Andrew’s boyfriend Justin (Ryan Carnes) vanishes after the third season, but not before he, too, tries his hand at blackmail, hoping to get one of the women of Wisteria Lane to have sex with him so he can turn straight. She instead helps him accept himself as a gay man, and he goes on to become more deeply involved with Andrew – which is either a good or bad thing, depending on how you look at it. Justin seemed to think it was good, even though he frequently got dragged unwillingly into Andrew’s wicked ways. When Andrew’s mother, Bree, challenged him about his feelings for her rotten son, he told her:

"When my parents first heard I was gay, they kicked me out. They said I had 'debased' the entire family and that they couldn't love me any more until I had changed. But Andrew said that I should be ashamed of them because they were too stupid to know how great I was. That's the thing about Andrew, he doesn't take crap from anyone. How can you not love someone like that?"

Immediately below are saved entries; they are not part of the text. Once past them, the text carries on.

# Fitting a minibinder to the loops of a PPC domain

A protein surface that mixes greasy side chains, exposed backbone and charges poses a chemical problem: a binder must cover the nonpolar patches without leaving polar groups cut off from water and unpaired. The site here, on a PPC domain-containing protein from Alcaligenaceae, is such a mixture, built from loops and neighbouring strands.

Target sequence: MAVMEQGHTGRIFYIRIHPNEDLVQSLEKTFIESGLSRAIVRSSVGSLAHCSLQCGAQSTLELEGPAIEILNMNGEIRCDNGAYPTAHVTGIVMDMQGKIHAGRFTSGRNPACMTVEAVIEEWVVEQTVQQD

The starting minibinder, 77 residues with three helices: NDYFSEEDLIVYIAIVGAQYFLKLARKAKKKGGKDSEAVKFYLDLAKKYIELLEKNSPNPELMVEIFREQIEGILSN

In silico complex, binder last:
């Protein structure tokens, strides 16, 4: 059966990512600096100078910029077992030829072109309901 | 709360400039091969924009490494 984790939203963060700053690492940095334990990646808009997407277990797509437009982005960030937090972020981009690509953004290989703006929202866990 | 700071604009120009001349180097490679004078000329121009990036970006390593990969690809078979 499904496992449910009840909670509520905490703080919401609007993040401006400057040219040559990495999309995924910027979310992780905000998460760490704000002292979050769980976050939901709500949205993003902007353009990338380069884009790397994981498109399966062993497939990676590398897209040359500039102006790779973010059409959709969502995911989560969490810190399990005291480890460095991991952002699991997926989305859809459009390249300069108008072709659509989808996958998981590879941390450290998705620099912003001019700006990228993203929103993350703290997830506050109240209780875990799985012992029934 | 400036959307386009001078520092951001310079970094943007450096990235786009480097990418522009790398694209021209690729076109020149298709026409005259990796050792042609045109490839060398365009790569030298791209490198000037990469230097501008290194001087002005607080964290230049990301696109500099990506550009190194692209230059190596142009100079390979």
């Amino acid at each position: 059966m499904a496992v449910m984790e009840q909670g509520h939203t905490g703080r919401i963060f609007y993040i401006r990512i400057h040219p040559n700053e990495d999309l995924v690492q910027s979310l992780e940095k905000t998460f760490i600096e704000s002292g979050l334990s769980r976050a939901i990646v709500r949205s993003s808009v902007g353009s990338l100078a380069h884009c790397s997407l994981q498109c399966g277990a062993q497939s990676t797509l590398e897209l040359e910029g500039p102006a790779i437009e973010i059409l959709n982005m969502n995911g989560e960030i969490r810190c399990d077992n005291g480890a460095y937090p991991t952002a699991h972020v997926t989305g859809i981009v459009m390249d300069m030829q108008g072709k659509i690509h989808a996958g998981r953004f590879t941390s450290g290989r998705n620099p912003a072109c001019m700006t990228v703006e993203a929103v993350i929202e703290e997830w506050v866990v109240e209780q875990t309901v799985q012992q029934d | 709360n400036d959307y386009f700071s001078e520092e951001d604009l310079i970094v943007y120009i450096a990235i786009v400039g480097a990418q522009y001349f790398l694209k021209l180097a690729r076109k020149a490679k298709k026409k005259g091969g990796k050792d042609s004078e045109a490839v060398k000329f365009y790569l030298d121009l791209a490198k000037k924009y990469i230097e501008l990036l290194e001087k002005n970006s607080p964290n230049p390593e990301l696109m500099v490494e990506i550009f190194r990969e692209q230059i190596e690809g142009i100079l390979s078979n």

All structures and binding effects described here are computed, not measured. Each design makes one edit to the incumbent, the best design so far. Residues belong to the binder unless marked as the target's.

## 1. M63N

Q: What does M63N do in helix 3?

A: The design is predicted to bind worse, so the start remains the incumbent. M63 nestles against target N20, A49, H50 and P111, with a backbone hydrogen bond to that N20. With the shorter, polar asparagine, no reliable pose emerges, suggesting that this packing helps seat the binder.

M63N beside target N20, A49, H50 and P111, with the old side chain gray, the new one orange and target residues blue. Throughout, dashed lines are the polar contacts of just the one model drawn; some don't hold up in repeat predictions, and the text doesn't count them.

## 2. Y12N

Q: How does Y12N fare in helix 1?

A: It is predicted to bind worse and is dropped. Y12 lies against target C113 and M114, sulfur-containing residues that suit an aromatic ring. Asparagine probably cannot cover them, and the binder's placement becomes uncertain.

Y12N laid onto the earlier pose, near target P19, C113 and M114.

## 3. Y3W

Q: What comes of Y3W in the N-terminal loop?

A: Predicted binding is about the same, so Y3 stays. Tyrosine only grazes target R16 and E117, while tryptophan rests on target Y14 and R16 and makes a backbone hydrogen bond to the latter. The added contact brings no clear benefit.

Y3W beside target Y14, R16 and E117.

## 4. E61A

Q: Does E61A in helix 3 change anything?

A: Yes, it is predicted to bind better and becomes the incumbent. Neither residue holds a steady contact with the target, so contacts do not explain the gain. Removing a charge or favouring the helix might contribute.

Bree eventually softened toward Justin and Andrew’s relationship, but Andrew, who was all about getting revenge on mommy, wasn’t content with that. He slept with Bree’s boyfriend and finally ended up working as a prostitute, pretty much all to get back at her for initially rejecting him for his sexual orientation (which is possibly bisexual as opposed to strictly gay).

Desperate Housewives was created by an out gay man, Marc Cherry (Golden Girls), and while Andrew isn’t exactly a poster child for political correctness, well… it’s Desperate Housewives. No one is.

General Hospital (2005)

Lucas Jones, nephew of soapdom’s ultimate uber-couple Luke and Laura, was originally played on General Hospital by Ryan Carnes, who also starred as Justin in Desperate Housewives as well as in the gay indie flick Eating Out (2004). He left the show just before his character came out as gay, however, and the role was re-cast, in true soap fashion, with another actor, Ben Hogestyn (American Dreams).

At the time Carnes’ departure was announced in September of 2005, a poll on SoapCentral.com indicated the majority of viewers wished General Hospital would just scrap the whole gay storyline. They didn’t.

Like several gay TV teens before him, Lucas’ coming out happens when he’s the victim of a hate crime. His mother has her doubts, but his father, atypically for gay teenage television characters, accepts him easily.

Lucas doesn’t want to come forward about his attack, and because of his hesitation, another gay man – one Lucas actually is dating – is also attacked, which isn’t exactly the recipe for happily ever after for the couple.